** Given entries follows **

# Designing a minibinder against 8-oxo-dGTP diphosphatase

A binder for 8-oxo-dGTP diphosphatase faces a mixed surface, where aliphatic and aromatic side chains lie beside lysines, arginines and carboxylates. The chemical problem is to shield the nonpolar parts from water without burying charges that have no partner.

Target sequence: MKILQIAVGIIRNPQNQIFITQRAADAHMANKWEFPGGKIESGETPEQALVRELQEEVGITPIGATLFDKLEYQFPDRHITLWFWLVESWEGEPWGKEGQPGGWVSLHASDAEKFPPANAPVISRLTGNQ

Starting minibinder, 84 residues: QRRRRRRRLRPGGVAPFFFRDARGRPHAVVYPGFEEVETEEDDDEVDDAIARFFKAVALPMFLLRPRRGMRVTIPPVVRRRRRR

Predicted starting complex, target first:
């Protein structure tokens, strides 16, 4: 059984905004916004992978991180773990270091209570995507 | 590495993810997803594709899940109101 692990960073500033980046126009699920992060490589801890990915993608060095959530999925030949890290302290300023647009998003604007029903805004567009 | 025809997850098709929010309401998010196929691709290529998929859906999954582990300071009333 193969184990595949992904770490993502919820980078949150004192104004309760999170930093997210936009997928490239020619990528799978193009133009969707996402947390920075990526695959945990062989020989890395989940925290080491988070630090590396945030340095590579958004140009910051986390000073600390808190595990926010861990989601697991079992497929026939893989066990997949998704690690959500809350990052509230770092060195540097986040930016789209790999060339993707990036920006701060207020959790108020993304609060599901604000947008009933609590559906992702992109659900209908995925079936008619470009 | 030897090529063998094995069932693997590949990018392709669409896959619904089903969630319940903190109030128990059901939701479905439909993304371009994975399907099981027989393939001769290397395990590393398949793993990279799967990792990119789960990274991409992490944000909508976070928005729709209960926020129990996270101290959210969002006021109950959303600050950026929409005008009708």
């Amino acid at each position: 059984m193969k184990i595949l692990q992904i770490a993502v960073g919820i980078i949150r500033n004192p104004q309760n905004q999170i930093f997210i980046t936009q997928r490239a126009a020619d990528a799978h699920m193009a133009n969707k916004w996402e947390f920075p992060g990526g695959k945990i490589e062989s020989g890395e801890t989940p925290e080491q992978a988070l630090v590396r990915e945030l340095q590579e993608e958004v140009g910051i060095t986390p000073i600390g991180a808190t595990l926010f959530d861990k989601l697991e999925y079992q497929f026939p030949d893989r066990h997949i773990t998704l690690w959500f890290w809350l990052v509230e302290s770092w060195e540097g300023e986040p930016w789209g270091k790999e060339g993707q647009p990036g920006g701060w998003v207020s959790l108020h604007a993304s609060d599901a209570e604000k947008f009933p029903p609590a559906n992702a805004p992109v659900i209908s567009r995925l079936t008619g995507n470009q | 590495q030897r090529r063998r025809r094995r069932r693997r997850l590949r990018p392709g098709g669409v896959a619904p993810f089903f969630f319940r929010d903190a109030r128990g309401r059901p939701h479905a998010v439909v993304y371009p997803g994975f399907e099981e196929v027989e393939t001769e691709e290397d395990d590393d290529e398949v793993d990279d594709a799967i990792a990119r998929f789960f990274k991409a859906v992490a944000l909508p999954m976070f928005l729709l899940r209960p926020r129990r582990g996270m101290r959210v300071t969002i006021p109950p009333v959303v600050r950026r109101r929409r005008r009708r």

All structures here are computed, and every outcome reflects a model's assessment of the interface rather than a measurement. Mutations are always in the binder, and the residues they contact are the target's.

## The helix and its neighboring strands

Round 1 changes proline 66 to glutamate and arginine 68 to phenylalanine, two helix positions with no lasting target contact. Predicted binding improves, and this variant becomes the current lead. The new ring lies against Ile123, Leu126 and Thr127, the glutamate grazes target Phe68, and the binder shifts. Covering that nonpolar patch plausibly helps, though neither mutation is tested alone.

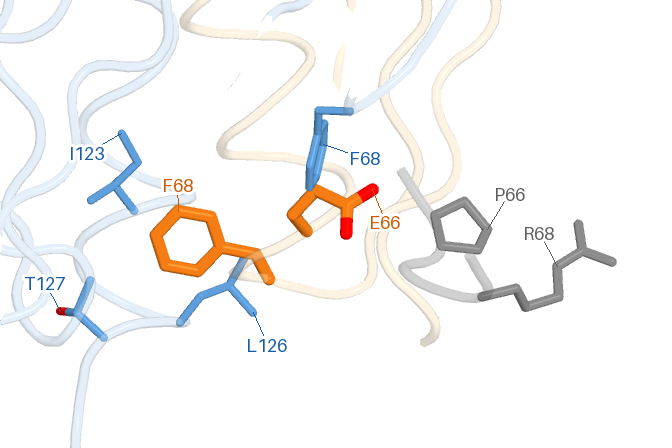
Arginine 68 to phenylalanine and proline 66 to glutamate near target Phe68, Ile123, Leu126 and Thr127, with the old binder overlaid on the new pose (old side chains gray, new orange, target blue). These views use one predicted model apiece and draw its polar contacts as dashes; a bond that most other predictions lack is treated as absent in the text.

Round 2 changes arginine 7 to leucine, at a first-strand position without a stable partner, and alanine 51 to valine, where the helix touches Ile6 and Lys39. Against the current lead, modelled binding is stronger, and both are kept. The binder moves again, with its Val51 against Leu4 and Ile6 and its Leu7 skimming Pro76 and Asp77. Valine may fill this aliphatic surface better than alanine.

** End of Given entries **

◆ What to do
Where a line of the data contains "chains", copy that line.

◆ Task answer
A binder for 8-oxo-dGTP diphosphatase faces a mixed surface, where aliphatic and aromatic side chains lie beside lysines, arginines and carboxylates. The chemical problem is to shield the nonpolar parts from water without burying charges that have no partner.
Arginine 68 to phenylalanine and proline 66 to glutamate near target Phe68, Ile123, Leu126 and Thr127, with the old binder overlaid on the new pose (old side chains gray, new orange, target blue). These views use one predicted model apiece and draw its polar contacts as dashes; a bond that most other predictions lack is treated as absent in the text.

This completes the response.